Please copy the leading lines of the entries below exactly, concluding with the line in which "The target is" occurs.

*** PROVIDED DATA Section Begins ***

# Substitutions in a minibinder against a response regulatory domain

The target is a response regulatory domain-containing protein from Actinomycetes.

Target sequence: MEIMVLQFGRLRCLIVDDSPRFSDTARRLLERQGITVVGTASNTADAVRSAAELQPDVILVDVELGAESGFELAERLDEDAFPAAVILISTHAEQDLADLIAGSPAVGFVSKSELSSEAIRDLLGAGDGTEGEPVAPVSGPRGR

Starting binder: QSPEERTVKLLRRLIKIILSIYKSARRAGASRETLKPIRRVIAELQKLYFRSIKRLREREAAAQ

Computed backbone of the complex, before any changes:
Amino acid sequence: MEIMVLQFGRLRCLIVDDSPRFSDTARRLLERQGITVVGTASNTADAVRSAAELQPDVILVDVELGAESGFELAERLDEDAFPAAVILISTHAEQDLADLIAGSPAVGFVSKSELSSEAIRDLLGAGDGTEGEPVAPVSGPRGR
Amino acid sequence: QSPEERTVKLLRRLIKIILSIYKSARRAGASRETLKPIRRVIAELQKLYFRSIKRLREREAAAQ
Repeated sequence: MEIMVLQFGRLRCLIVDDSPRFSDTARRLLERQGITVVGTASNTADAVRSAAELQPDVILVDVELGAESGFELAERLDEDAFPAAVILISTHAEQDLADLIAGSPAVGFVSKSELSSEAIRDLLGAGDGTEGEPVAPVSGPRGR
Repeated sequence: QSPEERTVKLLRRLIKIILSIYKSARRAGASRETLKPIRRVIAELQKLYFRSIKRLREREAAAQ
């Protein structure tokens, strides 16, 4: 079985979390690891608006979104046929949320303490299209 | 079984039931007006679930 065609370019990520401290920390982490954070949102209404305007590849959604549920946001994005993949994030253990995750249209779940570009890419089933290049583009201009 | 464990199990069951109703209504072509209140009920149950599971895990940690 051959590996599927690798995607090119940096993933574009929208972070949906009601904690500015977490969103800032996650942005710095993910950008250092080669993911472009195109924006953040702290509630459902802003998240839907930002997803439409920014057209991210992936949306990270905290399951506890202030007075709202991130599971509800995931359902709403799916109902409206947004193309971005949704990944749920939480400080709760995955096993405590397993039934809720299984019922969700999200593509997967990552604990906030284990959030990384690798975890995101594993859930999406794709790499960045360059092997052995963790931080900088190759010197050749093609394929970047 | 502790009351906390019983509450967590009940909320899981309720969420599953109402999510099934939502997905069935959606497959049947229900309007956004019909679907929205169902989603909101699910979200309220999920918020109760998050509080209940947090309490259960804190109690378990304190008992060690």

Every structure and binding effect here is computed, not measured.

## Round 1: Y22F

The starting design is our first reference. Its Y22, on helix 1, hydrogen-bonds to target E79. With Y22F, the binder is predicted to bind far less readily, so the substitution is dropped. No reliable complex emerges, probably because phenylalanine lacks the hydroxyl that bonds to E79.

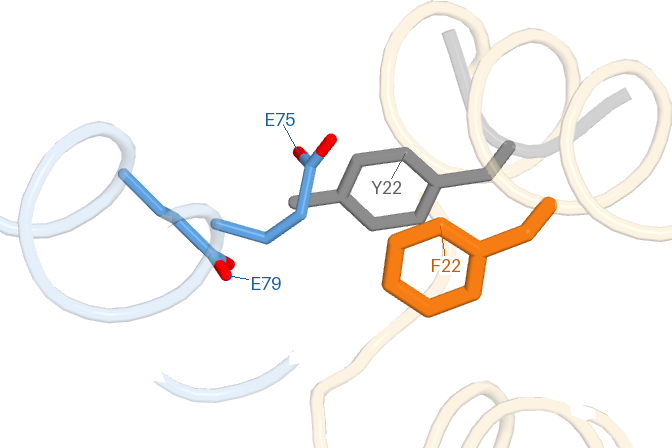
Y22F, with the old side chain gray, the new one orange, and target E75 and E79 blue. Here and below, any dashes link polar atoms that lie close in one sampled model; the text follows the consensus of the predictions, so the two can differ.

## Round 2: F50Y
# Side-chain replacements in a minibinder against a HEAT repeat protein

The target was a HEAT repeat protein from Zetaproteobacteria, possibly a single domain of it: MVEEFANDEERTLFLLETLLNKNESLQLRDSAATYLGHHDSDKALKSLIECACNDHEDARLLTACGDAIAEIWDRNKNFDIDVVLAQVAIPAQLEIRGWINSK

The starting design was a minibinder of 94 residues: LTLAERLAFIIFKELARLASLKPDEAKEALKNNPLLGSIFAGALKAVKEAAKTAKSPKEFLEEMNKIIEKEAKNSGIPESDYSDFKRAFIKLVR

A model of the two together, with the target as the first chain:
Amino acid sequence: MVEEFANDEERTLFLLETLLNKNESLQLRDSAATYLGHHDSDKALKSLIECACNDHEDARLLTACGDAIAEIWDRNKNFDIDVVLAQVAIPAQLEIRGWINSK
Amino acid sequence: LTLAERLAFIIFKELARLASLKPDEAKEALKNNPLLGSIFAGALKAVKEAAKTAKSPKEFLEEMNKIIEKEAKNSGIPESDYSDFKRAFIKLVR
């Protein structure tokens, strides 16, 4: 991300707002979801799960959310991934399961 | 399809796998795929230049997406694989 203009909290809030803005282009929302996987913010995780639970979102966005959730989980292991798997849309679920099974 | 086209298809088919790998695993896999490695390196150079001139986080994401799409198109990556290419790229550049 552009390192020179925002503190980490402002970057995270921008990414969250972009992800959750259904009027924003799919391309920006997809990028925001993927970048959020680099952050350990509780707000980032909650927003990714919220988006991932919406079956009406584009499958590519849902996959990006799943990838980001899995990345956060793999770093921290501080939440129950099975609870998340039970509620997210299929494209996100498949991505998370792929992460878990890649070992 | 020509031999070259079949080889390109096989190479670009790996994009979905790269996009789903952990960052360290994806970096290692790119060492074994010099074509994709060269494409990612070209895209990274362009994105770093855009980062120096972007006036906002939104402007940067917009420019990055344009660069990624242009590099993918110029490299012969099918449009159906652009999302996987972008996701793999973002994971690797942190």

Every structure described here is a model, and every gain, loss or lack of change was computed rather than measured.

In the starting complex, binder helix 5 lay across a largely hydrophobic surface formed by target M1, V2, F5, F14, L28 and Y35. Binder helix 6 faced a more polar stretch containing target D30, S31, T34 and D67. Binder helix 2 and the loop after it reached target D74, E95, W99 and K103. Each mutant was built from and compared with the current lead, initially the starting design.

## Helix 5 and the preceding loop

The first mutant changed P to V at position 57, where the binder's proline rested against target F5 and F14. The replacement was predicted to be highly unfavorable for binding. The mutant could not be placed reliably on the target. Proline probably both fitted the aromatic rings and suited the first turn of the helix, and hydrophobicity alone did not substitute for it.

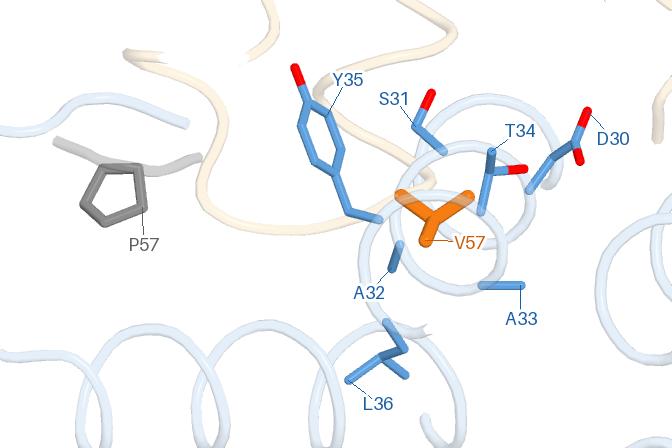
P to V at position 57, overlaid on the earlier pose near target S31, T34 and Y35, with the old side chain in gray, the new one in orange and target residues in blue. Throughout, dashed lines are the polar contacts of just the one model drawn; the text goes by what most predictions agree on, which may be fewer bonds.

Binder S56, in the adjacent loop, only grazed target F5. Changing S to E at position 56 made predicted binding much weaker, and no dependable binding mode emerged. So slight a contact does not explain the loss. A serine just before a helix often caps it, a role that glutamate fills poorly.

*** PROVIDED DATA Section Ends ***

COMPLETED EXERCISE:
# Substitutions in a minibinder against a response regulatory domain

The target is a response regulatory domain-containing protein from Actinomycetes.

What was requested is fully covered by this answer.